What is needed therefore is at minimum an analysis where the effect of changes of Ax, the xylem stele diameter, especially in relation to overall root
diameter are modelled, basically a sensitivity analysis, such that the importance of anatomical variations can be at least somewhat quantified. Better,
would be to perform microscopy on roots that have been grown under the investigated experimental conditions and quantify these anatomical changes
and insert these into the model.
2.The authors should explain why they chose this specific form of Eq.7 which is unclear to me. Also explain what to do when a turns negative.
How is this handled or is this an impossibiolity and az > -1 always imposed? (otherwise the solution is imaginary if b is a non-integer?)
Also, doesn't a have the dimension of 1/cm or 1/mm or 1/m, the inverse of z (not mentioned)? In case b is odd, the flux can be negative is az<-1
which I also find difficult to interpret. Maybe the authors can expand a bit on this.
3. The authors mention that the lower boundary condition for tracer concentration entering the root segments is assumed, not meaured. This may influence the fitted concentrations and so the fluxes. This is a point that requires some discussion.
4.Another issue is that it is not clear whether the authors looked at seminal and crown roots that include the lateral roots or not.

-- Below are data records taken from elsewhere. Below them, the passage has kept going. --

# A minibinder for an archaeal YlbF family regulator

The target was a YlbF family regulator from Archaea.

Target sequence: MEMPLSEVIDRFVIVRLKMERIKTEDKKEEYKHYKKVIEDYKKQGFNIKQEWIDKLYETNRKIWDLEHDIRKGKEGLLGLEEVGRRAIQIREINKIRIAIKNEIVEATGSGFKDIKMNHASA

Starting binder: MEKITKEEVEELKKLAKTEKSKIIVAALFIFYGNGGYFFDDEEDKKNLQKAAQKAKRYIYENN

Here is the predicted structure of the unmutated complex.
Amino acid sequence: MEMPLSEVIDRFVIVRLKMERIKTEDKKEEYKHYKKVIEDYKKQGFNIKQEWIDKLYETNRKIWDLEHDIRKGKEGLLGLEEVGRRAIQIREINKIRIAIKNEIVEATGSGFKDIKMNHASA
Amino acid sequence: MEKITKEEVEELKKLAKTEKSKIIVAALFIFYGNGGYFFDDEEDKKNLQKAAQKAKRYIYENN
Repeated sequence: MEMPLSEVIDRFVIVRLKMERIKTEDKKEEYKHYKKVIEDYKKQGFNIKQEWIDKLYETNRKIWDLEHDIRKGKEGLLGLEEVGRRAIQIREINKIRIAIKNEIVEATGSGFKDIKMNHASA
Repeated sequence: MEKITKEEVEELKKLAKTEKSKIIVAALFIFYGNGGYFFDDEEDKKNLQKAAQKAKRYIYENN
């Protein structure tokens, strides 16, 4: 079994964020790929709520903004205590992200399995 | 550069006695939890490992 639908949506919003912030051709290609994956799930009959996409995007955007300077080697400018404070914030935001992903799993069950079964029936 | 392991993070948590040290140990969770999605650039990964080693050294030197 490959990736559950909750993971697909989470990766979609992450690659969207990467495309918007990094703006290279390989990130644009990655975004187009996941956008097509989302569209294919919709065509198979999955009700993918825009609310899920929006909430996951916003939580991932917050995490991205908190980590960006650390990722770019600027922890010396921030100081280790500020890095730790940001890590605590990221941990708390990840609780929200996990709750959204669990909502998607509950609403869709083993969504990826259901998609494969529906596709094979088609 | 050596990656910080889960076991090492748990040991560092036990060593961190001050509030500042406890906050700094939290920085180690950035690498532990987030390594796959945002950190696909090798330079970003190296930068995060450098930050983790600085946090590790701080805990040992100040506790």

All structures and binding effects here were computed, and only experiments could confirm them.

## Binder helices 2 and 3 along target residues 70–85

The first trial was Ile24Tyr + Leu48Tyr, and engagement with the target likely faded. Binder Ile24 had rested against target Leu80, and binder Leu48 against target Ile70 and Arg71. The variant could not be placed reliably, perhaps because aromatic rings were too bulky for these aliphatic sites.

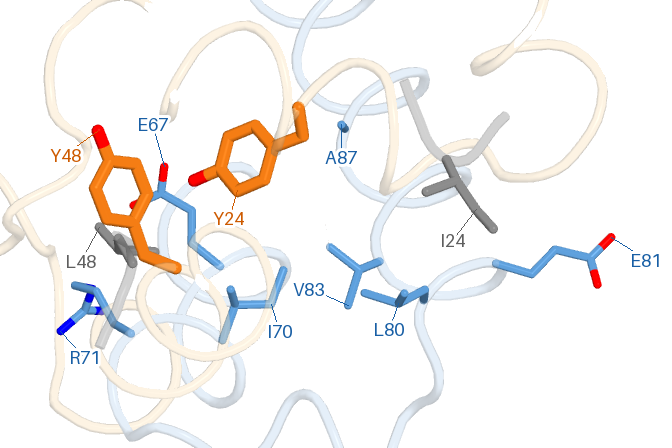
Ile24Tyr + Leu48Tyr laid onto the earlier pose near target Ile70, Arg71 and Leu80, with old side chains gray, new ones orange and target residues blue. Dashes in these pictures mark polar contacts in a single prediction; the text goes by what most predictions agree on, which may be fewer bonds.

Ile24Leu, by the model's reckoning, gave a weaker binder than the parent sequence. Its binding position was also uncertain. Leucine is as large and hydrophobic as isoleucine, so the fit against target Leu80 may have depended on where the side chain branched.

Judging from the
reported average root diameters this might not be the case. This point needs to be clarified. Also, did the authors verify that the measured root lengths
per NT are the same or similar to standard measurements looking at excavated roots whose lengths have been quantified? For a older than 45 days maize plant (or is it 6 weeks?) root lengths of less than 10m appear quite low to me, I would have expected a root length of more than 30m or so. Lateral root diameters are significantly less than primary axis roots, so how is this treated in the model?

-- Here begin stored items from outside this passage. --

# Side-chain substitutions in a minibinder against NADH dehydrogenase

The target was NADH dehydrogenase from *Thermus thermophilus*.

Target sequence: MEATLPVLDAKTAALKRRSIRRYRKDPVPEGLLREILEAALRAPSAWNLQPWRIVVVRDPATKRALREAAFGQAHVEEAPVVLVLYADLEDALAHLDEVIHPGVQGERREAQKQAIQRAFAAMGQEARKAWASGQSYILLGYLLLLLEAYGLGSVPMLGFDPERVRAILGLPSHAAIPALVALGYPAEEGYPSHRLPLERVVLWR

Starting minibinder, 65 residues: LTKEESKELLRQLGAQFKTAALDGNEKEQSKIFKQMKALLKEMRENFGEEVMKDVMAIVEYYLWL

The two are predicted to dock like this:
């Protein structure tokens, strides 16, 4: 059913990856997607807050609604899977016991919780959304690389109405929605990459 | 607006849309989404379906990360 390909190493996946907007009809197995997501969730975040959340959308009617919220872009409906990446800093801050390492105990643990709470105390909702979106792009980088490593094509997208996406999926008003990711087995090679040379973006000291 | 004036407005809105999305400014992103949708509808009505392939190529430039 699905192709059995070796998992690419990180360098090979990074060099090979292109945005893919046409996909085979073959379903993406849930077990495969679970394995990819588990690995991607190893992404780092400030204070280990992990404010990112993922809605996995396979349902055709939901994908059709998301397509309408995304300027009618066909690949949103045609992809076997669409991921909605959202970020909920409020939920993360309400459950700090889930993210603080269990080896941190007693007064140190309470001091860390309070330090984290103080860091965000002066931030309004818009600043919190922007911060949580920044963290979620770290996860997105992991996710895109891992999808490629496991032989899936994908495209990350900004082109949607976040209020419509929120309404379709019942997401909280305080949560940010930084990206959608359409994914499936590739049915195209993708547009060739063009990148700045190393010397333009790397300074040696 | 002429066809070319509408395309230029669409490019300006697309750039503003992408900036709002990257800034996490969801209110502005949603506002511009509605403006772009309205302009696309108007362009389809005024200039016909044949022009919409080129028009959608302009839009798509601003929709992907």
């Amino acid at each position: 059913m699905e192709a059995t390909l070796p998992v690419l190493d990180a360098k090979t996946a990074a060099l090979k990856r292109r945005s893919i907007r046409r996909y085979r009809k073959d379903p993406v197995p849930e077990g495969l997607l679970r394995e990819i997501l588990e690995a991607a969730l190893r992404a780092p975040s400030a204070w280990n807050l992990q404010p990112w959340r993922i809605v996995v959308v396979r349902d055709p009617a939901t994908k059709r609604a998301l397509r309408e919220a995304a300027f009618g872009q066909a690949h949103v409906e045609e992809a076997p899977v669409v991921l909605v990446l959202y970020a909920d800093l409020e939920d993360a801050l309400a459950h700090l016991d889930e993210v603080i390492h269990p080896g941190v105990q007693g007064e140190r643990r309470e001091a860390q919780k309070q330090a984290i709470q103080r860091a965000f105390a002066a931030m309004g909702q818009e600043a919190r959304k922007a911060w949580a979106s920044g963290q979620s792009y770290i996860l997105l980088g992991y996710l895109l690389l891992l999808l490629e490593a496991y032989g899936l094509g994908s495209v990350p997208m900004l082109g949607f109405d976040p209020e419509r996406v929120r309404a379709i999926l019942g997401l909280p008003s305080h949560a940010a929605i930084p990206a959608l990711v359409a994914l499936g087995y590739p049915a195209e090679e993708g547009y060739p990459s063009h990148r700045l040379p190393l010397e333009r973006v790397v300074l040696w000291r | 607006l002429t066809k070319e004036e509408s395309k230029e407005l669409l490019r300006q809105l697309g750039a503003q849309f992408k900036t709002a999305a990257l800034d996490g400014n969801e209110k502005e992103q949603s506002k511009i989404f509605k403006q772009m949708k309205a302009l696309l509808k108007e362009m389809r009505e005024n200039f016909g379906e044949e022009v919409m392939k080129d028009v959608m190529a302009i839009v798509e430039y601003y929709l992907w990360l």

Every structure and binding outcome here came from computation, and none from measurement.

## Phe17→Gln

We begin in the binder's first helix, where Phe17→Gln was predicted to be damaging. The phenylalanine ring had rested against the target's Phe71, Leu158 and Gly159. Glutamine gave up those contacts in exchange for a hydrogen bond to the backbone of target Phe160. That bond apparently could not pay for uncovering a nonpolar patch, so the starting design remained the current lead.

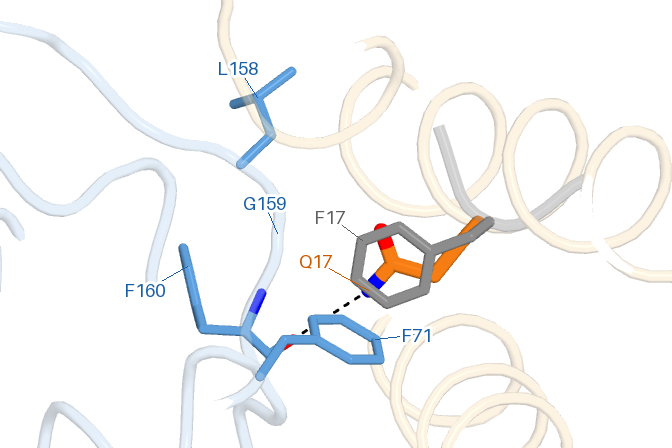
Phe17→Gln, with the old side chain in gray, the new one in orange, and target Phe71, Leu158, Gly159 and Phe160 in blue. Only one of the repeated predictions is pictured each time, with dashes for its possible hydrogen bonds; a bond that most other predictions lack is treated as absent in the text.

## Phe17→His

5.It is not clear from the experimental section how many plants were used per condition. In the Fig.3 caption it is indicated N=6 so I suppose 24 plants
were measured in total, correct? This needs to be mentioned clearly in the methods section. How many segments of CR and SR were measured per plant and how where these segments treated in the statistical analysis? What about the variation among individual segments among individual plants for both CR and SR as compared to variation between plants? Also, what are the estimated error margins for the modelled parameters, based on the assumption that the model assumption themselves are correct? It is not clear to me how the in-between plant variations compare with the in-between segments and within-model variations. So, how are the segments treated, as independent observations or not as this may lead to pseudoreplication?

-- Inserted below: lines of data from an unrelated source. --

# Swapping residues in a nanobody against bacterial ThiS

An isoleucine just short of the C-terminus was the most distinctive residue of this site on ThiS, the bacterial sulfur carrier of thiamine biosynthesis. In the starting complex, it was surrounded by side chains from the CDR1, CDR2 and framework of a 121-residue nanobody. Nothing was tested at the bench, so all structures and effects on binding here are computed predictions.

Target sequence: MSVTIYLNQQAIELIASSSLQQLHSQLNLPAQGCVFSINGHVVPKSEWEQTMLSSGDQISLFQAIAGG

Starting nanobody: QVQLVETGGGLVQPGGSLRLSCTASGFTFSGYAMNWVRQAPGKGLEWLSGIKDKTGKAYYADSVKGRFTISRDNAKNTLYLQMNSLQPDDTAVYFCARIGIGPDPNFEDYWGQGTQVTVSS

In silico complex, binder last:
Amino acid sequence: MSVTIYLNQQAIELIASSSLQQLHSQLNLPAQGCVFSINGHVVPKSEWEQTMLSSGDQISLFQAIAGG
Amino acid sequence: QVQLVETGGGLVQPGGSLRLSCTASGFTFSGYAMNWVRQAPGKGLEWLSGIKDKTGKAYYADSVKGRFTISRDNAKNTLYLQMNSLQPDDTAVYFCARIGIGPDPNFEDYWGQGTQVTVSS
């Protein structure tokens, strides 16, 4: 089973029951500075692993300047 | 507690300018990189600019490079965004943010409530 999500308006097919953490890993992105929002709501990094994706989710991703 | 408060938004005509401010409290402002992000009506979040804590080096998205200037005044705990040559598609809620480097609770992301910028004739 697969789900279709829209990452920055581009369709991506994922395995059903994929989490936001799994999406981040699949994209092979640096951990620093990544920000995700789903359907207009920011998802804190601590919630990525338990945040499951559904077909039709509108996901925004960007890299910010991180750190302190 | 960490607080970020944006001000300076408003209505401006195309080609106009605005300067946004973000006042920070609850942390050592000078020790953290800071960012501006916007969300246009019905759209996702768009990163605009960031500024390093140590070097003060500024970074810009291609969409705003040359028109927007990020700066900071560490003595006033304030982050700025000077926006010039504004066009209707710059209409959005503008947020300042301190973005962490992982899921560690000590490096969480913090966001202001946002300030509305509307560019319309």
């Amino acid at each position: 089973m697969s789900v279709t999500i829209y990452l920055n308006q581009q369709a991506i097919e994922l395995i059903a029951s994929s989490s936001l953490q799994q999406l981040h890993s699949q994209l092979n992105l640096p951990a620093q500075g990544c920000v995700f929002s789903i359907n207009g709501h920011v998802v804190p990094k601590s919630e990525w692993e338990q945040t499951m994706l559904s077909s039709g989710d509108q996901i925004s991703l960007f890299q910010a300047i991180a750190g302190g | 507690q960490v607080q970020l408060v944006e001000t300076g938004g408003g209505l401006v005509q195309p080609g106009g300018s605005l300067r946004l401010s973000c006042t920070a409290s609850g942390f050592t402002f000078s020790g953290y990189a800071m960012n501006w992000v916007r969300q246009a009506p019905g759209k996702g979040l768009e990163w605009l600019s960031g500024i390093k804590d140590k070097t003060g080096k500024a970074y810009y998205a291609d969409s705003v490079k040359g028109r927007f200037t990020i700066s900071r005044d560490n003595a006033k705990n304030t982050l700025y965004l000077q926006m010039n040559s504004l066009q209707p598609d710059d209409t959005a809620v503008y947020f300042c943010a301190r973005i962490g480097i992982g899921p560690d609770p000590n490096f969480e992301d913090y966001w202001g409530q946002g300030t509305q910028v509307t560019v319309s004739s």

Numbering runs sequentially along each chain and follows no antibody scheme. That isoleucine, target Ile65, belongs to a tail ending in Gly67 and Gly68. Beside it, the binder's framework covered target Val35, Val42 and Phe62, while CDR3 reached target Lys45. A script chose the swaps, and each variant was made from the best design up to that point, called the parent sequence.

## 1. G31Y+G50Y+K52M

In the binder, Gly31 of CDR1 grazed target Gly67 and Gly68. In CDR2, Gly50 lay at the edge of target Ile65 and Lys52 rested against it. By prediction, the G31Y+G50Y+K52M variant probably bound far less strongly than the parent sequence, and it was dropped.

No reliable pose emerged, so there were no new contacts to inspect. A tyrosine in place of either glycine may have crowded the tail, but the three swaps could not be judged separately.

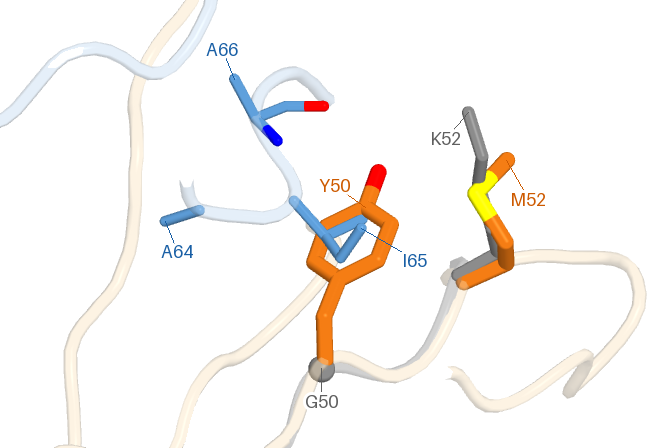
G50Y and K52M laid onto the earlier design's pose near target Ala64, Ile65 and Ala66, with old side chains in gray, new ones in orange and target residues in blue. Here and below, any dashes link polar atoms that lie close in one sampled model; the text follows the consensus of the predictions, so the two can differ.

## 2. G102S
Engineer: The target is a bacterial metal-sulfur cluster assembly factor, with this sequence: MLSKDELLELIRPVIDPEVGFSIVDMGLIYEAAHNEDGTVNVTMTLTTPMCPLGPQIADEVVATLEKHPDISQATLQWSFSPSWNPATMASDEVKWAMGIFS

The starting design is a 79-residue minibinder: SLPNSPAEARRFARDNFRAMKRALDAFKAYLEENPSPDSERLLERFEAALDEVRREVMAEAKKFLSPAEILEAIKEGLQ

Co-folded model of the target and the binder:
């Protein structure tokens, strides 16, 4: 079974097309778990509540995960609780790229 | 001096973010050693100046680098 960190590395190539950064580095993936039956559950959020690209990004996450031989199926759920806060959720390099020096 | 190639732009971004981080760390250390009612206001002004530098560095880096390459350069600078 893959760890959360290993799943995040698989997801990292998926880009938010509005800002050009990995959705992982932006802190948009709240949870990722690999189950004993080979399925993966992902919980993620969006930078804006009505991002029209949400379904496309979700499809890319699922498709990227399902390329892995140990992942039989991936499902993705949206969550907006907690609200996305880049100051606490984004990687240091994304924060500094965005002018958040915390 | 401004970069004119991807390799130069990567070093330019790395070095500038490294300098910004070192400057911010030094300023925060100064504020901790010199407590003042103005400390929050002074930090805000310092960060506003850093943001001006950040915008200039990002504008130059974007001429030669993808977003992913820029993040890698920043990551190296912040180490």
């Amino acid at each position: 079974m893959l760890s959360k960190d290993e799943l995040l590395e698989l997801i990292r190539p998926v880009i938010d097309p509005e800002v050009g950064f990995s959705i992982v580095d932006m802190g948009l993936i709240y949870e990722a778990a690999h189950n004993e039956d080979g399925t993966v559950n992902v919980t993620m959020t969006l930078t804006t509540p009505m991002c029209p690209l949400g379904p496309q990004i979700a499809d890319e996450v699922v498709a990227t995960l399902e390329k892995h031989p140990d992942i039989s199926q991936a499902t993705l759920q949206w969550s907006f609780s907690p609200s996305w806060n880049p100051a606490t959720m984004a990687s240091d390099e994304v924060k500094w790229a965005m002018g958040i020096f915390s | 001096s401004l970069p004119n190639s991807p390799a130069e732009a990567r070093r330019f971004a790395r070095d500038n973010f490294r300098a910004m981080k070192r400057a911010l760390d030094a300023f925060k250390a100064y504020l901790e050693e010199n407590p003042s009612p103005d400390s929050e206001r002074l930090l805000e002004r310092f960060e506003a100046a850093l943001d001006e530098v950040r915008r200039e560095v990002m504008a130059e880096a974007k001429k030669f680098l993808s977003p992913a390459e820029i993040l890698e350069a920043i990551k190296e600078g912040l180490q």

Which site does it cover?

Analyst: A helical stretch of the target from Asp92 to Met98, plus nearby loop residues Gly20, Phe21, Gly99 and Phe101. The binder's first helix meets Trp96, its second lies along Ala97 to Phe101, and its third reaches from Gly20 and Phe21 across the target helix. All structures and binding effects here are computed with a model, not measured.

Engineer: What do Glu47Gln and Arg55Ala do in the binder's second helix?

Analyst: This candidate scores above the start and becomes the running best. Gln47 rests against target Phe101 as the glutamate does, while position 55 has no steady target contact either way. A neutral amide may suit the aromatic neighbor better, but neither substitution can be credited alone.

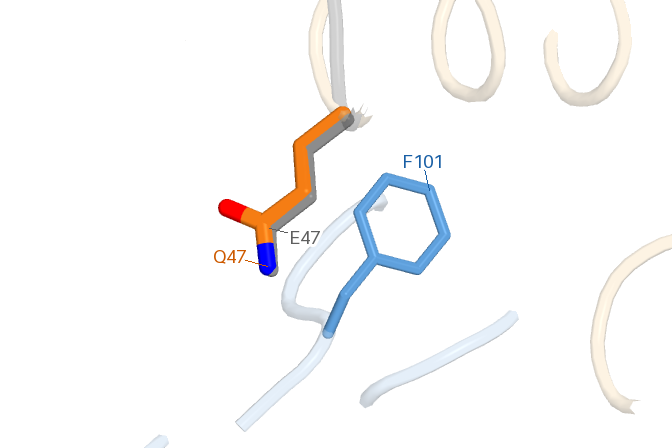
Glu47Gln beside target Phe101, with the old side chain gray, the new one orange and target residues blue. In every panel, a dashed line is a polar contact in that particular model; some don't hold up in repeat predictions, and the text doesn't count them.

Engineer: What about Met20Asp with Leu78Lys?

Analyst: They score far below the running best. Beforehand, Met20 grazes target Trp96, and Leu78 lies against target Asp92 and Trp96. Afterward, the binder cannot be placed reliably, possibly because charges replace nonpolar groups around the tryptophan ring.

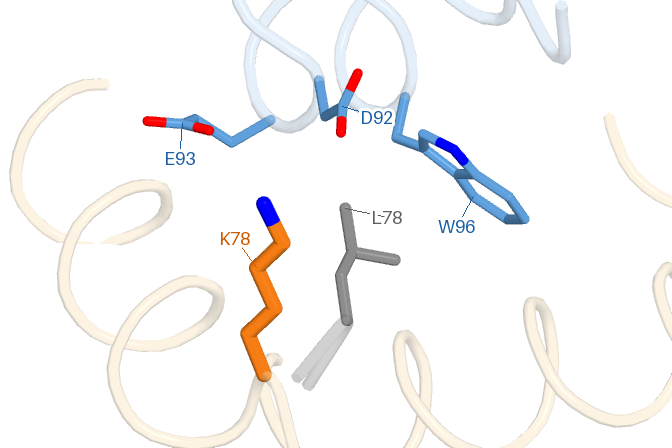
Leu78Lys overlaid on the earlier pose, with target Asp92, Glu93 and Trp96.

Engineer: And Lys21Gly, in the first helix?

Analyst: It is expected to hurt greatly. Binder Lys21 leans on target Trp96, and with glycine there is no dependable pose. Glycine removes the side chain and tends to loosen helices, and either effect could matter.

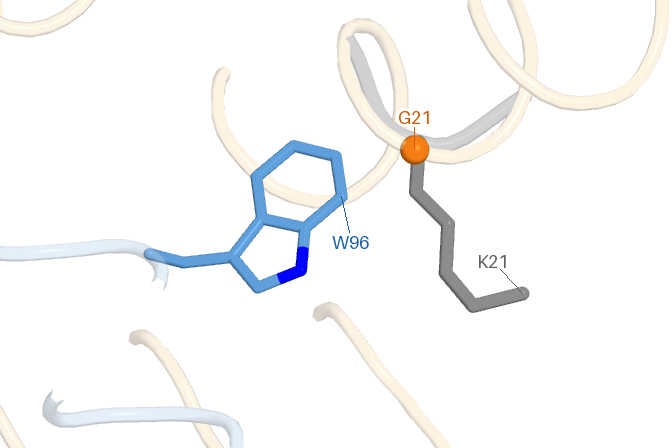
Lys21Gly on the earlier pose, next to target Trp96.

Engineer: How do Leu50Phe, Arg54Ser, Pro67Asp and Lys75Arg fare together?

6.It is reported that the plants were older than 45 days (!! in the methods section, the abstract says six-weeks-old which is somewhat inconsistent),
but as you measured 24 plants, I assume, and each measurement took at least 3h or so, what was the difference in age of the plants? I ask this as the metaxylem of maize plants develops over time (late metaxylem becomes more important over time).
Technical comments:
Equation 8 is a rearrangement of Equation 3 and is thereby somewhat redundant.